**Exercise:** Tally the lines in the data below where the word "binder" appears, and give the tally alone.

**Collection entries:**

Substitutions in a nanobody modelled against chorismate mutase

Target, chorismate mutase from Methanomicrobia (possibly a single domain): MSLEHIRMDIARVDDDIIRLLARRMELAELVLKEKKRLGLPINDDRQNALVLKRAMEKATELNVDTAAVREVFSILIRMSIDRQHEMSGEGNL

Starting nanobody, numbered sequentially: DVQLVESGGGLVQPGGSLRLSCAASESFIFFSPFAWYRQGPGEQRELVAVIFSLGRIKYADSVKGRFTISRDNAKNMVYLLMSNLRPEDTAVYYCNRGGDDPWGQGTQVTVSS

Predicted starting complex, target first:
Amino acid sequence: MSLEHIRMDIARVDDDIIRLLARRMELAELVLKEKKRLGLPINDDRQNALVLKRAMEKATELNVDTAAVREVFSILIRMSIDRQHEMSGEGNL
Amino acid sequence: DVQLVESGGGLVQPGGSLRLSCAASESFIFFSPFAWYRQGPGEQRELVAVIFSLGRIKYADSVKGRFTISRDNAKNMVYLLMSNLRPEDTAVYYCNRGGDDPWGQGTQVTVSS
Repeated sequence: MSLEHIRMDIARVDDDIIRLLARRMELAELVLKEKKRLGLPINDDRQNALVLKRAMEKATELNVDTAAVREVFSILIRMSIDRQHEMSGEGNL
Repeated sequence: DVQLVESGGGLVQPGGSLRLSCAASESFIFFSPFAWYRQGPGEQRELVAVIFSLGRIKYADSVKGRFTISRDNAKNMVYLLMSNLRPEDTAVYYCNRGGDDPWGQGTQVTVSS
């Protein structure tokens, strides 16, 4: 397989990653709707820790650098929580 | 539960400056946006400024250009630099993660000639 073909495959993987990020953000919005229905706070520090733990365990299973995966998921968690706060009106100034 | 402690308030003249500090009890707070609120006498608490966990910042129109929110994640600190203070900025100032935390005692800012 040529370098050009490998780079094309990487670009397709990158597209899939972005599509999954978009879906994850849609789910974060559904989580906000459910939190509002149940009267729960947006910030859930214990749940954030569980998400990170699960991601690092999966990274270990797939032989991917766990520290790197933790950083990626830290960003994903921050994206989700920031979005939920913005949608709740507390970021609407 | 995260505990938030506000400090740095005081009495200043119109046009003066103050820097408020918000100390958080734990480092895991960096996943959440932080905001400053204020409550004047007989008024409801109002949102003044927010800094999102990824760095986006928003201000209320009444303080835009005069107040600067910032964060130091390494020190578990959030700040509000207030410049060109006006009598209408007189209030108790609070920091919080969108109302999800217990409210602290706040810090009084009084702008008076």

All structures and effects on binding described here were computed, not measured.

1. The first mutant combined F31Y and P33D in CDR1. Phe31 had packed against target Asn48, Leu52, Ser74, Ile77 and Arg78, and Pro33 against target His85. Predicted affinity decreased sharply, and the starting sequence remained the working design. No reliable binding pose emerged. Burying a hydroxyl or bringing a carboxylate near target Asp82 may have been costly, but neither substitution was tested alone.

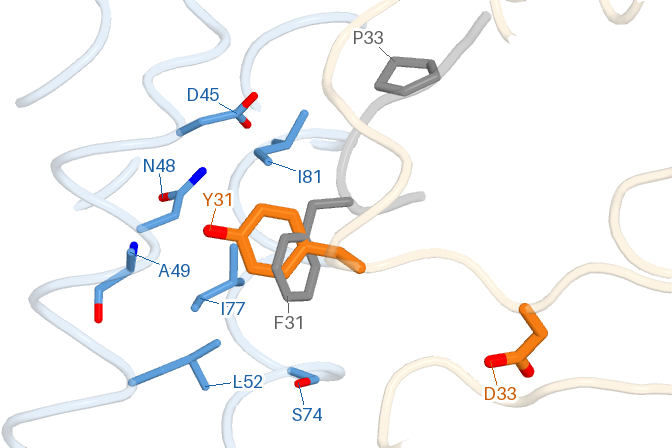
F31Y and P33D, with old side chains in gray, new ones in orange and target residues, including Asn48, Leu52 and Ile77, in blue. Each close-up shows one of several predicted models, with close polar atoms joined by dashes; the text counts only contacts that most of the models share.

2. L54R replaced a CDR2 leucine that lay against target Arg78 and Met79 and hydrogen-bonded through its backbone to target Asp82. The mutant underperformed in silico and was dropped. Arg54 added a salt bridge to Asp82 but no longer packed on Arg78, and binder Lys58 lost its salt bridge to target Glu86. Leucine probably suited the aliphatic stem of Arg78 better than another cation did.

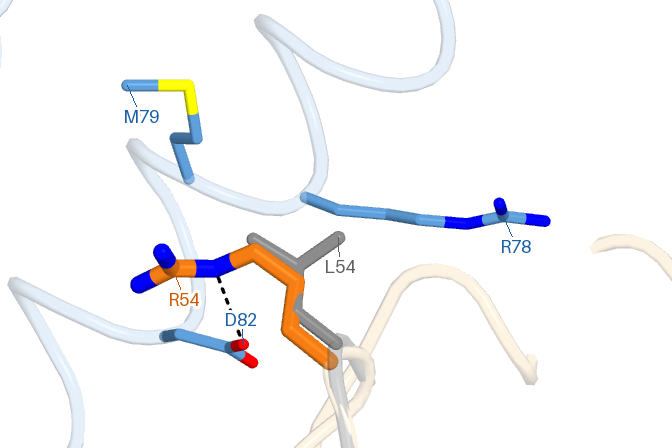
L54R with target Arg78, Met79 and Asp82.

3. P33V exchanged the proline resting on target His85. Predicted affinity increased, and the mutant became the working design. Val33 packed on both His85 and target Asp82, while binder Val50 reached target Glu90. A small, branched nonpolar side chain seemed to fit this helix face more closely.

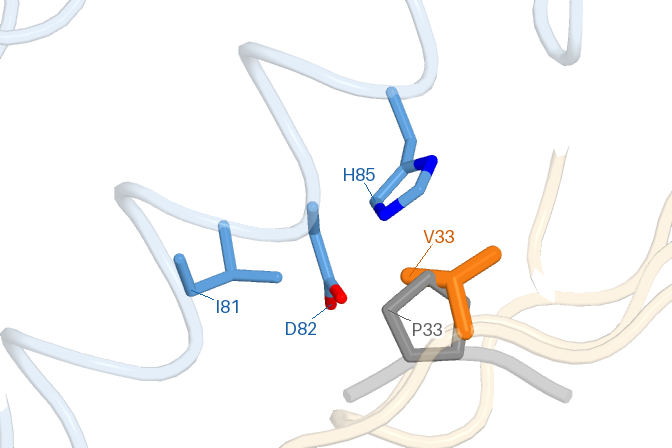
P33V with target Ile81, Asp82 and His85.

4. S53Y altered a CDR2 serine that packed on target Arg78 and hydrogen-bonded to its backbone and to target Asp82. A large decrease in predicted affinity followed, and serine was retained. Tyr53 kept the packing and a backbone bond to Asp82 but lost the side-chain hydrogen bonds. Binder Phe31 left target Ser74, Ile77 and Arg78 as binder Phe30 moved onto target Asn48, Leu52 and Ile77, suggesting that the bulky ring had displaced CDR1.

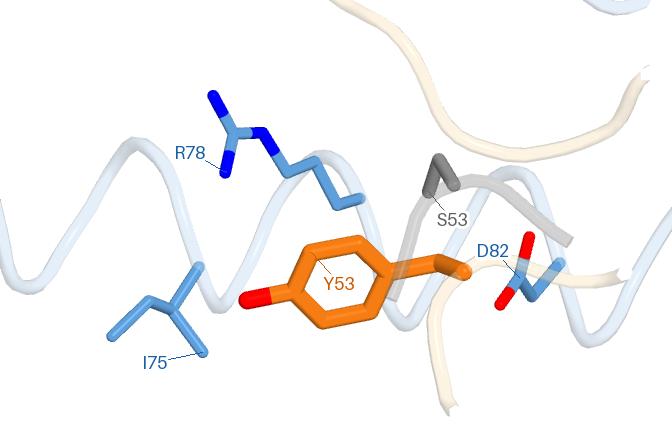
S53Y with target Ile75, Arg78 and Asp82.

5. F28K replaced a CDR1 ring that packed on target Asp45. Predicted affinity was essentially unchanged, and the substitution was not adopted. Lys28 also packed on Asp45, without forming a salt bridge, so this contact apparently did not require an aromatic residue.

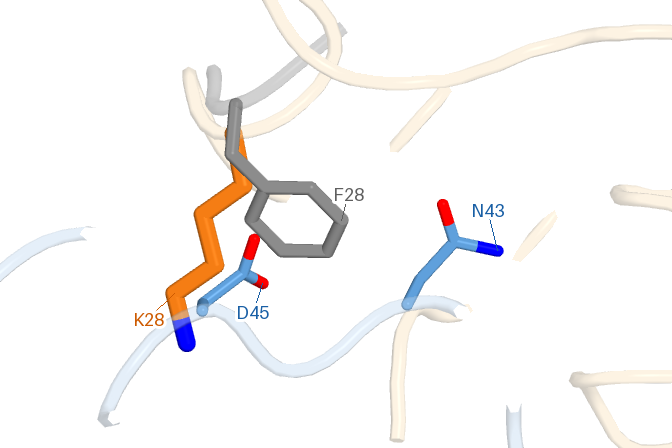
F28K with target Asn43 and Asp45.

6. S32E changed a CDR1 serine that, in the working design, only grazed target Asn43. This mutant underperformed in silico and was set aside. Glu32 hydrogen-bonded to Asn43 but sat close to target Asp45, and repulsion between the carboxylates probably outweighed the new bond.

**Task result:** 3